**** DATA EXTRACT ****

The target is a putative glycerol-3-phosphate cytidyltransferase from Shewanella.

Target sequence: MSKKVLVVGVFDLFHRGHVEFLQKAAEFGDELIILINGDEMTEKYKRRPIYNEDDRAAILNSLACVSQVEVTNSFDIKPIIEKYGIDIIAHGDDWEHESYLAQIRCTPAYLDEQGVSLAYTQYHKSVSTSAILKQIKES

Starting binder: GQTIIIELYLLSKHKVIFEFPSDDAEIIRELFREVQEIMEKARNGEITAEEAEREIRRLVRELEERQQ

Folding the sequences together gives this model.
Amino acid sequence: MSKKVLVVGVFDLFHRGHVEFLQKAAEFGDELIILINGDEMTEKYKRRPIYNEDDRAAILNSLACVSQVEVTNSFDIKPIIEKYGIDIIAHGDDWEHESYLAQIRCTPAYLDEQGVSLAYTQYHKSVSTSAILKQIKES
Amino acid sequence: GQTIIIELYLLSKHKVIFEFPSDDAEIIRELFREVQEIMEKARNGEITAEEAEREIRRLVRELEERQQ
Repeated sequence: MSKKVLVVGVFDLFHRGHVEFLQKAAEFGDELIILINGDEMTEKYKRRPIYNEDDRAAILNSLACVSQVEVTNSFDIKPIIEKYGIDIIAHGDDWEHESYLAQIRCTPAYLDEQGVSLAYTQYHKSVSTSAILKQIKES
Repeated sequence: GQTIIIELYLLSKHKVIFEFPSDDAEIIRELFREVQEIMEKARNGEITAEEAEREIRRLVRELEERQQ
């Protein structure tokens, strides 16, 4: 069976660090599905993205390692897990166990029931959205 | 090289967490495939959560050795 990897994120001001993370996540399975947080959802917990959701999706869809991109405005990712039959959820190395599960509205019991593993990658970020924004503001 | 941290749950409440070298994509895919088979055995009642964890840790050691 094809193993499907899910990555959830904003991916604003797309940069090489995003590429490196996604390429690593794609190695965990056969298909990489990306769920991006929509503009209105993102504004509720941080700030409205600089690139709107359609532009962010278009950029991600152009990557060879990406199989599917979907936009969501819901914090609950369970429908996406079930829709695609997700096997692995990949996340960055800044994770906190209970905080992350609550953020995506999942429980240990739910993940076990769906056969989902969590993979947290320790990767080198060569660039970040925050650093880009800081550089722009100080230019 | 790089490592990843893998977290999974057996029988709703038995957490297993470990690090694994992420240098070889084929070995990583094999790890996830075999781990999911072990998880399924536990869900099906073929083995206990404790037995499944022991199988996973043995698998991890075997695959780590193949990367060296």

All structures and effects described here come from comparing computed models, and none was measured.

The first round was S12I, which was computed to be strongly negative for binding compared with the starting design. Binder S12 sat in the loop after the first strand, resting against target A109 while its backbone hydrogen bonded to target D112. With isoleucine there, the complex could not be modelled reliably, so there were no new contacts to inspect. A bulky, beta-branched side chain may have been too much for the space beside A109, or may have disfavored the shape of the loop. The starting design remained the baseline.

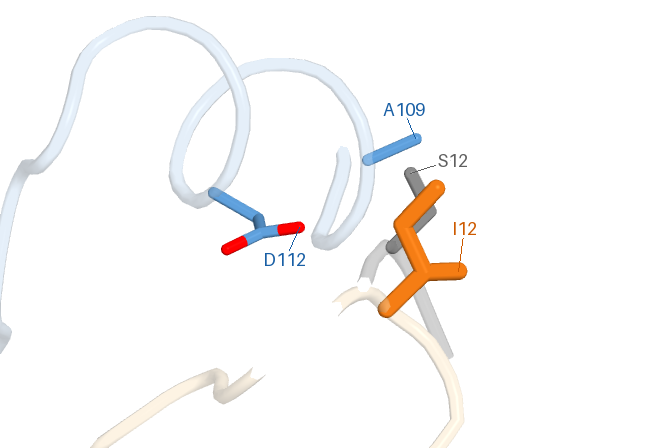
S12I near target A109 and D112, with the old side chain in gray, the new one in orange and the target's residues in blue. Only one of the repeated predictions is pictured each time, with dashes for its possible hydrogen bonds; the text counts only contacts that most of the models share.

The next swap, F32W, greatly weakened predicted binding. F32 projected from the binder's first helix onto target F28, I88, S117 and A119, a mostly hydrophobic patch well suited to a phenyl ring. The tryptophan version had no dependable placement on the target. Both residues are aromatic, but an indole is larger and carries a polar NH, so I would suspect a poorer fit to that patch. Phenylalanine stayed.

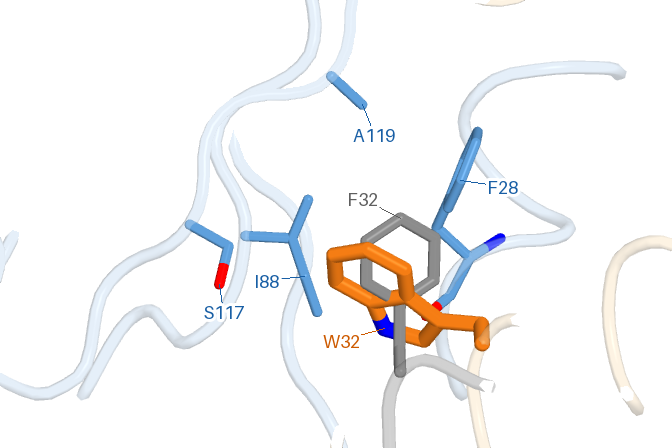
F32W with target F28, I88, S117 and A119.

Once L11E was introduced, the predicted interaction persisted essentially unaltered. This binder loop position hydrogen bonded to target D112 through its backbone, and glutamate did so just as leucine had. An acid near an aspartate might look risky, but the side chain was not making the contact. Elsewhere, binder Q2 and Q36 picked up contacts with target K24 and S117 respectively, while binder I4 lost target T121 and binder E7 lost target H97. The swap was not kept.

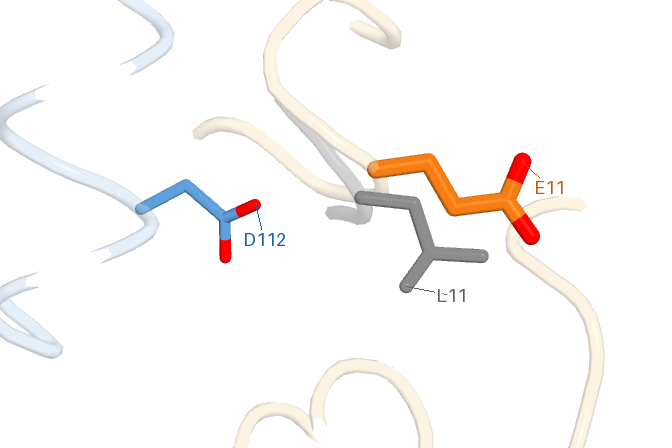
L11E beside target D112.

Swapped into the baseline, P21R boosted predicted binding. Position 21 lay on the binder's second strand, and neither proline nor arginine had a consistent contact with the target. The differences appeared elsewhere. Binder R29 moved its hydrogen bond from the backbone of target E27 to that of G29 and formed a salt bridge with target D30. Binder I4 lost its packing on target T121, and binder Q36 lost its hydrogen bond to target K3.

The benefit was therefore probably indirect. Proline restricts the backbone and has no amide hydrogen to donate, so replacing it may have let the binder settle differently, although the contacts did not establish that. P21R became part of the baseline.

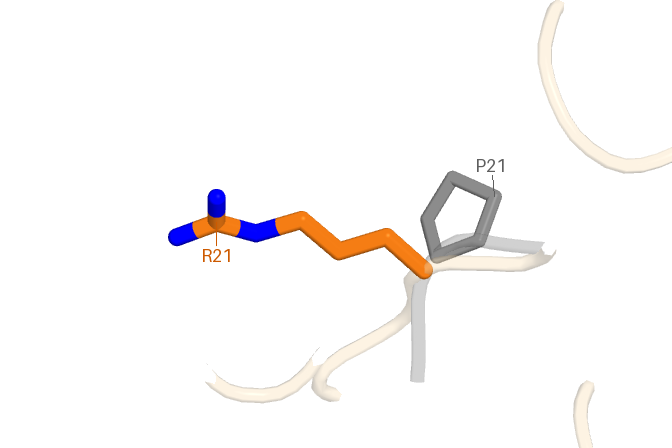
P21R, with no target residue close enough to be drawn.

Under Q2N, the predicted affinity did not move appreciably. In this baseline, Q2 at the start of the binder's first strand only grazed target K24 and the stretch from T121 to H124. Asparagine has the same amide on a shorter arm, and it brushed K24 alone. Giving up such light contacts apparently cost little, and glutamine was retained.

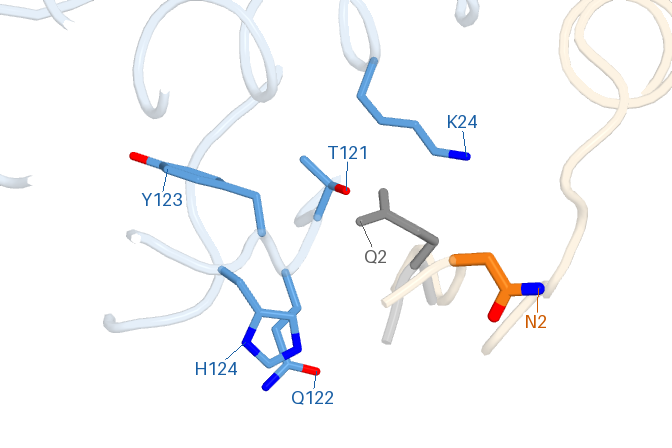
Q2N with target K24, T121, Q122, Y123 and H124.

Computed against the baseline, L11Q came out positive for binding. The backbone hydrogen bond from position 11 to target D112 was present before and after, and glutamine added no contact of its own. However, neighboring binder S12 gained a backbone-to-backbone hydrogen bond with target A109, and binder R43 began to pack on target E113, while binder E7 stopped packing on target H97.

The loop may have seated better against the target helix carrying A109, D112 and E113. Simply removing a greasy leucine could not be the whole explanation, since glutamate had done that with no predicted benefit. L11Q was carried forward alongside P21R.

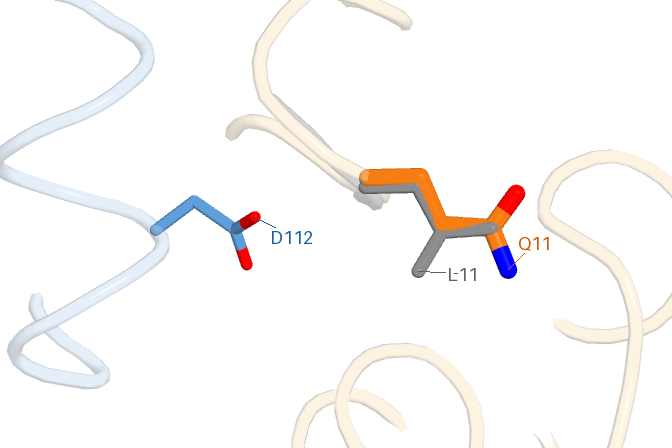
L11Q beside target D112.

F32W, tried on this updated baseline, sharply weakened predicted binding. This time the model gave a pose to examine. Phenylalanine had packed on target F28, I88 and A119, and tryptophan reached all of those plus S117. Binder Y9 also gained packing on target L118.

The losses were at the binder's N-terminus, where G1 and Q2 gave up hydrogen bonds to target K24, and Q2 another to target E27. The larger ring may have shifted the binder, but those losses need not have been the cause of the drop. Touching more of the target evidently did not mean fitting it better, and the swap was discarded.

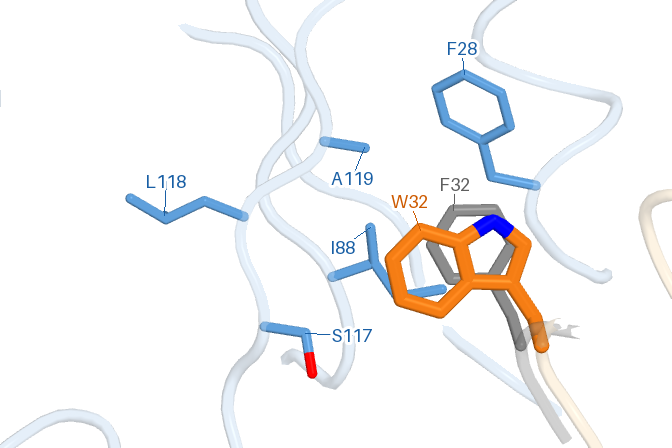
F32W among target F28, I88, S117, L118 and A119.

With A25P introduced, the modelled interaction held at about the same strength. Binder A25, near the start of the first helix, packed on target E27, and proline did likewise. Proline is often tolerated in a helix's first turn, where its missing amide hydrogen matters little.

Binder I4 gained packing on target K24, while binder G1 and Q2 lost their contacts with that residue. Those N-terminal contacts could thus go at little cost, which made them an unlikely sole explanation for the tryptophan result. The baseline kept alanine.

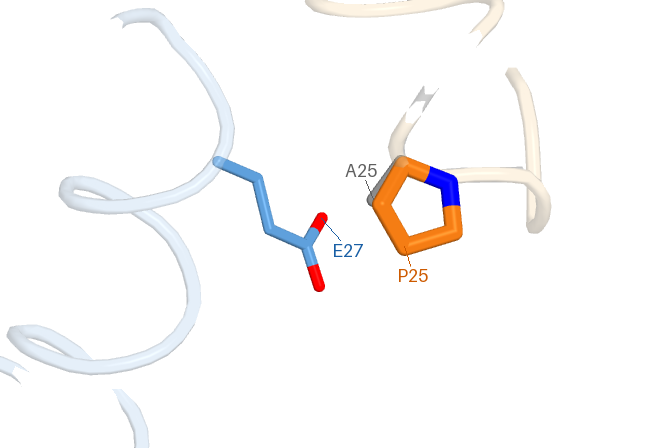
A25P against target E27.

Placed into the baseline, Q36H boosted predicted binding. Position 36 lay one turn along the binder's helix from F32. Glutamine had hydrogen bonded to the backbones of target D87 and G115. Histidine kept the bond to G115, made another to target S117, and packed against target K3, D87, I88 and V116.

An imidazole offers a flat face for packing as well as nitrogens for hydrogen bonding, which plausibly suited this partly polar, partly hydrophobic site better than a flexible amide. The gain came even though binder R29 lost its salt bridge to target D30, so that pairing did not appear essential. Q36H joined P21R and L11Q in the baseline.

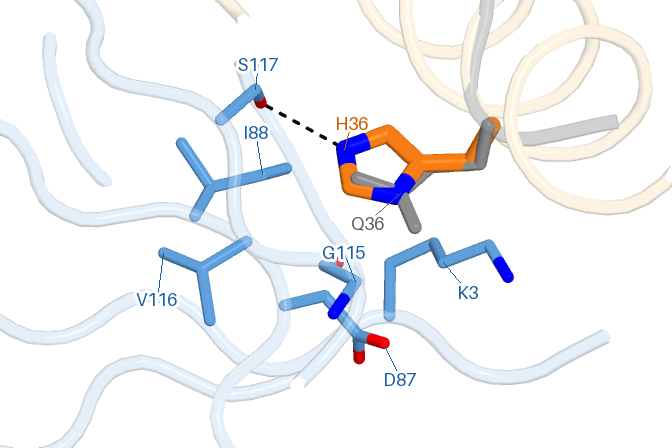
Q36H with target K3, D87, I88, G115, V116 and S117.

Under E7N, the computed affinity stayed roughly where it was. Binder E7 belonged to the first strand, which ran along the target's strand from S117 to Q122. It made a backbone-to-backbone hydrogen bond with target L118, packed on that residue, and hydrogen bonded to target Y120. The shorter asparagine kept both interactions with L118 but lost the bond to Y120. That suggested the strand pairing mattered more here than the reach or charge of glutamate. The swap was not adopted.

****

§ **GOAL OF THE EXERCISE**: The answer is each line from the entries above in which the word "polar" occurs.

§ **ANSWER TO THIS PROBLEM**:
The next swap, F32W, greatly weakened predicted binding. F32 projected from the binder's first helix onto target F28, I88, S117 and A119, a mostly hydrophobic patch well suited to a phenyl ring. The tryptophan version had no dependable placement on the target. Both residues are aromatic, but an indole is larger and carries a polar NH, so I would suspect a poorer fit to that patch. Phenylalanine stayed.
An imidazole offers a flat face for packing as well as nitrogens for hydrogen bonding, which plausibly suited this partly polar, partly hydrophobic site better than a flexible amide. The gain came even though binder R29 lost its salt bridge to target D30, so that pairing did not appear essential. Q36H joined P21R and L11Q in the baseline.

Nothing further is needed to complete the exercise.